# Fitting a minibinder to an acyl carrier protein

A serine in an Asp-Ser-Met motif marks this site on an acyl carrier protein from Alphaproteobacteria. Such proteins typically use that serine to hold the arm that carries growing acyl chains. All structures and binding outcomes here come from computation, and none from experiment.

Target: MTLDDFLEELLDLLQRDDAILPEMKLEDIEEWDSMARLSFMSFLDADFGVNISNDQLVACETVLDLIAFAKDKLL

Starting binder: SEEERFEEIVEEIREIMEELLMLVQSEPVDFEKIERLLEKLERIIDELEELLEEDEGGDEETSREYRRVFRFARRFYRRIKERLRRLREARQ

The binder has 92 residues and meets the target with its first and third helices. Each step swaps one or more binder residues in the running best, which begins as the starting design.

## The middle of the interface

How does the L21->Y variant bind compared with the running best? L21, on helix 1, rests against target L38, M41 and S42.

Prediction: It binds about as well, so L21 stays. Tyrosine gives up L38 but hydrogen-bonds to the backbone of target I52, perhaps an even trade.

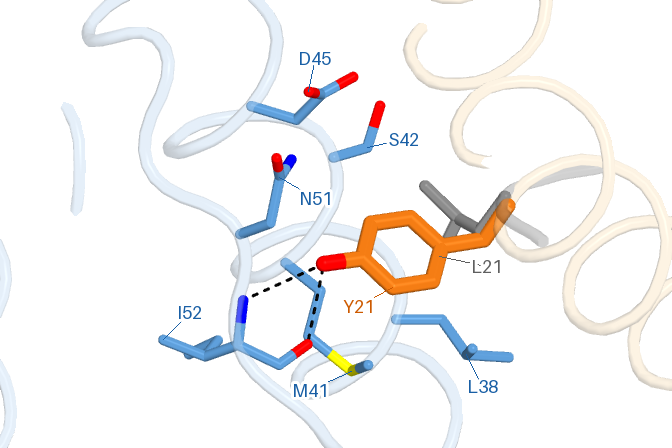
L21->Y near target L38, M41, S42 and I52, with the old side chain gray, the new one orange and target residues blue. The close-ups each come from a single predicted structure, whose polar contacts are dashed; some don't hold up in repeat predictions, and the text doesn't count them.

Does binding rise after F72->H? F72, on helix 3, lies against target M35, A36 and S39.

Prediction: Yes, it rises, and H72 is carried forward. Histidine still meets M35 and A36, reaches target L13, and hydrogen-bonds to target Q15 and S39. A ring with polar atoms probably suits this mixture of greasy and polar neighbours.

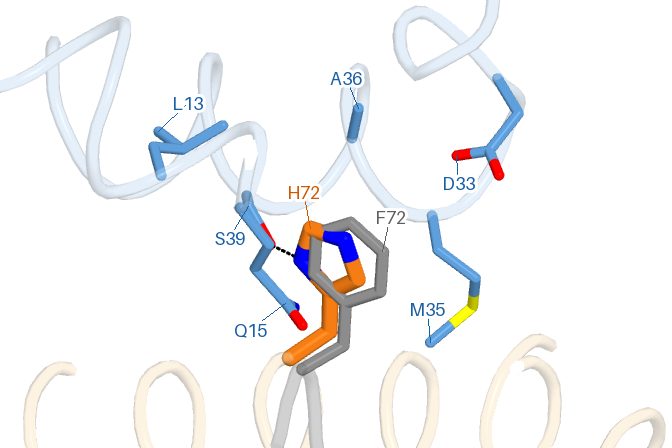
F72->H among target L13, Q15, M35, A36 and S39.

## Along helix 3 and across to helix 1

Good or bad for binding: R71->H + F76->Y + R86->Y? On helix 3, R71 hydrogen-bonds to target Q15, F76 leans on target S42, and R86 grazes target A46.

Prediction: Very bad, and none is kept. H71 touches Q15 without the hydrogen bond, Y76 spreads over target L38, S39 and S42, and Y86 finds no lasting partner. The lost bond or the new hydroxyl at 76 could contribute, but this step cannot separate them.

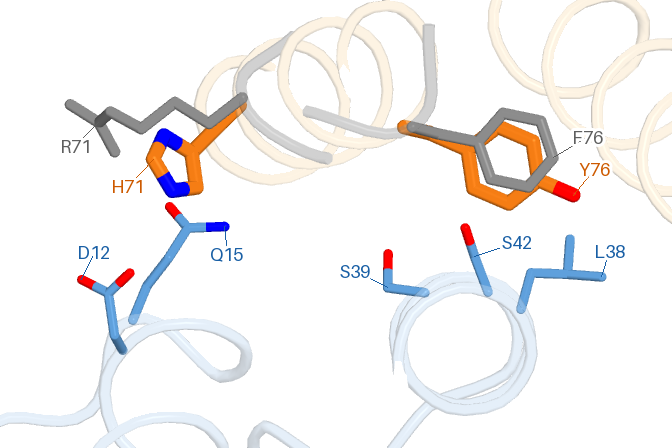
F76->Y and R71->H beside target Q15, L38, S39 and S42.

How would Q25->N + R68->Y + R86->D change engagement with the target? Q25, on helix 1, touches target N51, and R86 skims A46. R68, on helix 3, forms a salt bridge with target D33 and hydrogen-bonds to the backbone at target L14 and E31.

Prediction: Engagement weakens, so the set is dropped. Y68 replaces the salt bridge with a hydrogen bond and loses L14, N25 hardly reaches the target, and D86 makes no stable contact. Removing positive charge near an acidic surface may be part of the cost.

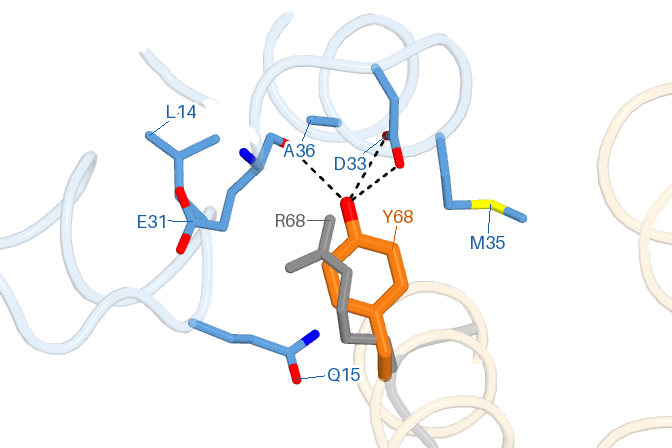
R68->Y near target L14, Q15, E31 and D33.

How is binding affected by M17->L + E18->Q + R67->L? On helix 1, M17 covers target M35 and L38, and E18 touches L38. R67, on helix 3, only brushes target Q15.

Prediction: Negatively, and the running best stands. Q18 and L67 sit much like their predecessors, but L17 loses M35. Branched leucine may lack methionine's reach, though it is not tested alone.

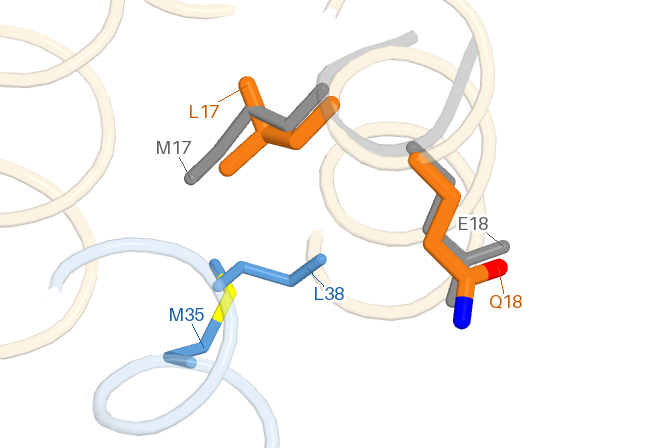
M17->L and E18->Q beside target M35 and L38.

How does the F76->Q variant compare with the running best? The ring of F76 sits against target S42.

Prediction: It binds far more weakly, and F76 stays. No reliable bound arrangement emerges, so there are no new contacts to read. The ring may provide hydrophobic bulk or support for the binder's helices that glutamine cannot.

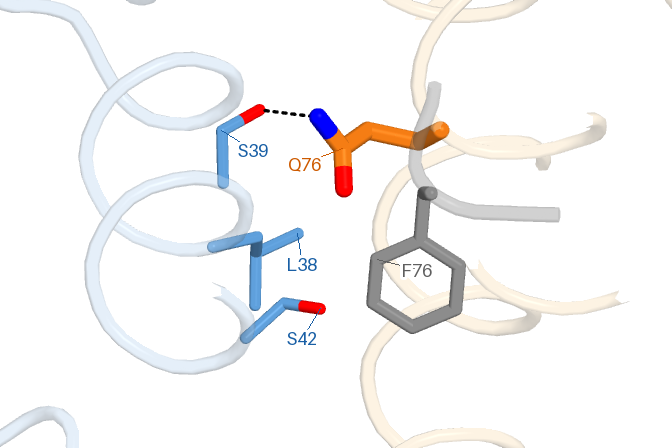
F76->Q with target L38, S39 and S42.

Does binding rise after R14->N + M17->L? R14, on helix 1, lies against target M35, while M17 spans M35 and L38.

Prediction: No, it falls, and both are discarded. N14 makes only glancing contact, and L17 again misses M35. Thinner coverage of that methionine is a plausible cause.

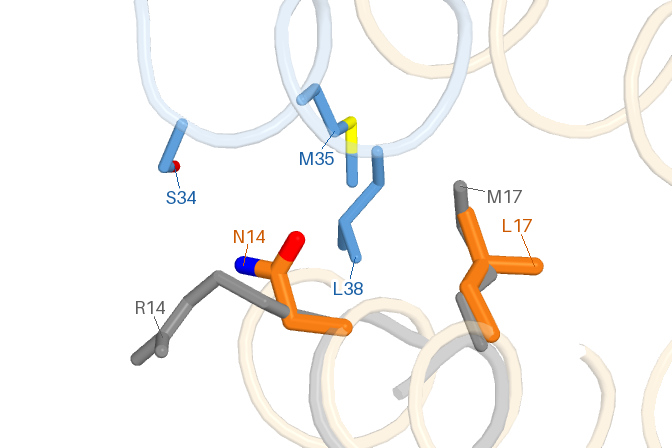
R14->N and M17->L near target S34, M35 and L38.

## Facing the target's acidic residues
########
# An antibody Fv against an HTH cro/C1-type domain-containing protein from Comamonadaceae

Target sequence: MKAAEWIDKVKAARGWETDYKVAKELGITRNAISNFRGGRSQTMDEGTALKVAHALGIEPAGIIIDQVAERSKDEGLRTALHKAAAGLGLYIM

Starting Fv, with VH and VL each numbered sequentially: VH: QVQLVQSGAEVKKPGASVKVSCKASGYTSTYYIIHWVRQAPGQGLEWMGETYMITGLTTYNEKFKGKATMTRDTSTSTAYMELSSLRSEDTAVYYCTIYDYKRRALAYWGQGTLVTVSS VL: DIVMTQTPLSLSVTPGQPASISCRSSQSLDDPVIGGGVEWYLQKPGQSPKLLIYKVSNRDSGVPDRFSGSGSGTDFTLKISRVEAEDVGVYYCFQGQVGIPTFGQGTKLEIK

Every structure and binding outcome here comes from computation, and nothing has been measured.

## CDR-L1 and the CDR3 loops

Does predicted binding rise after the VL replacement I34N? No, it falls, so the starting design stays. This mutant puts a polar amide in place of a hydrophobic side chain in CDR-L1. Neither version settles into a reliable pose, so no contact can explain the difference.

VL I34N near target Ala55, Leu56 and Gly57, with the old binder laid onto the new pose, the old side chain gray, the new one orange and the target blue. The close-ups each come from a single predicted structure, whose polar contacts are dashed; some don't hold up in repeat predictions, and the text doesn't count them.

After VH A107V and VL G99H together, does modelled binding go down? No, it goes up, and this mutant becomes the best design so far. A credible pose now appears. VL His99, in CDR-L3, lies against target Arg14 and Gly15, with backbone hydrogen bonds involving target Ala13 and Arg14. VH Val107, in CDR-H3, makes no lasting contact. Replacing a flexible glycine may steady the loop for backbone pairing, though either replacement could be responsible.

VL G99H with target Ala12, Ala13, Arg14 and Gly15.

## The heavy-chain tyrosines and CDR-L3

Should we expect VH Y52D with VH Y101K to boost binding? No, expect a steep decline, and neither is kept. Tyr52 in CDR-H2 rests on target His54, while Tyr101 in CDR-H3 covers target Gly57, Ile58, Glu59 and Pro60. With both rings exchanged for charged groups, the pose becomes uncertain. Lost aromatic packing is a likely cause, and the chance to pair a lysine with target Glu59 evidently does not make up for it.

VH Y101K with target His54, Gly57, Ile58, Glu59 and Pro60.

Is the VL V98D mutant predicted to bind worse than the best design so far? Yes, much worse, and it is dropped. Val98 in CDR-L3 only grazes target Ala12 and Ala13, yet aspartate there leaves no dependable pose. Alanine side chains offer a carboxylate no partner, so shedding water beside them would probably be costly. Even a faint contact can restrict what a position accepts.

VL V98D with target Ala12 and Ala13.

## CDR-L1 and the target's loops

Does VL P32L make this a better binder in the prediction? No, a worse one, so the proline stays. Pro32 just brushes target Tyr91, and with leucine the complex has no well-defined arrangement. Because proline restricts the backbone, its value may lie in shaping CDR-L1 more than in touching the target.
########
→ **TASK BRIEF**: Your reply should be a single number: how many lines in the listing above include the string "meets".

→ **EXERCISE OUTPUT**: 2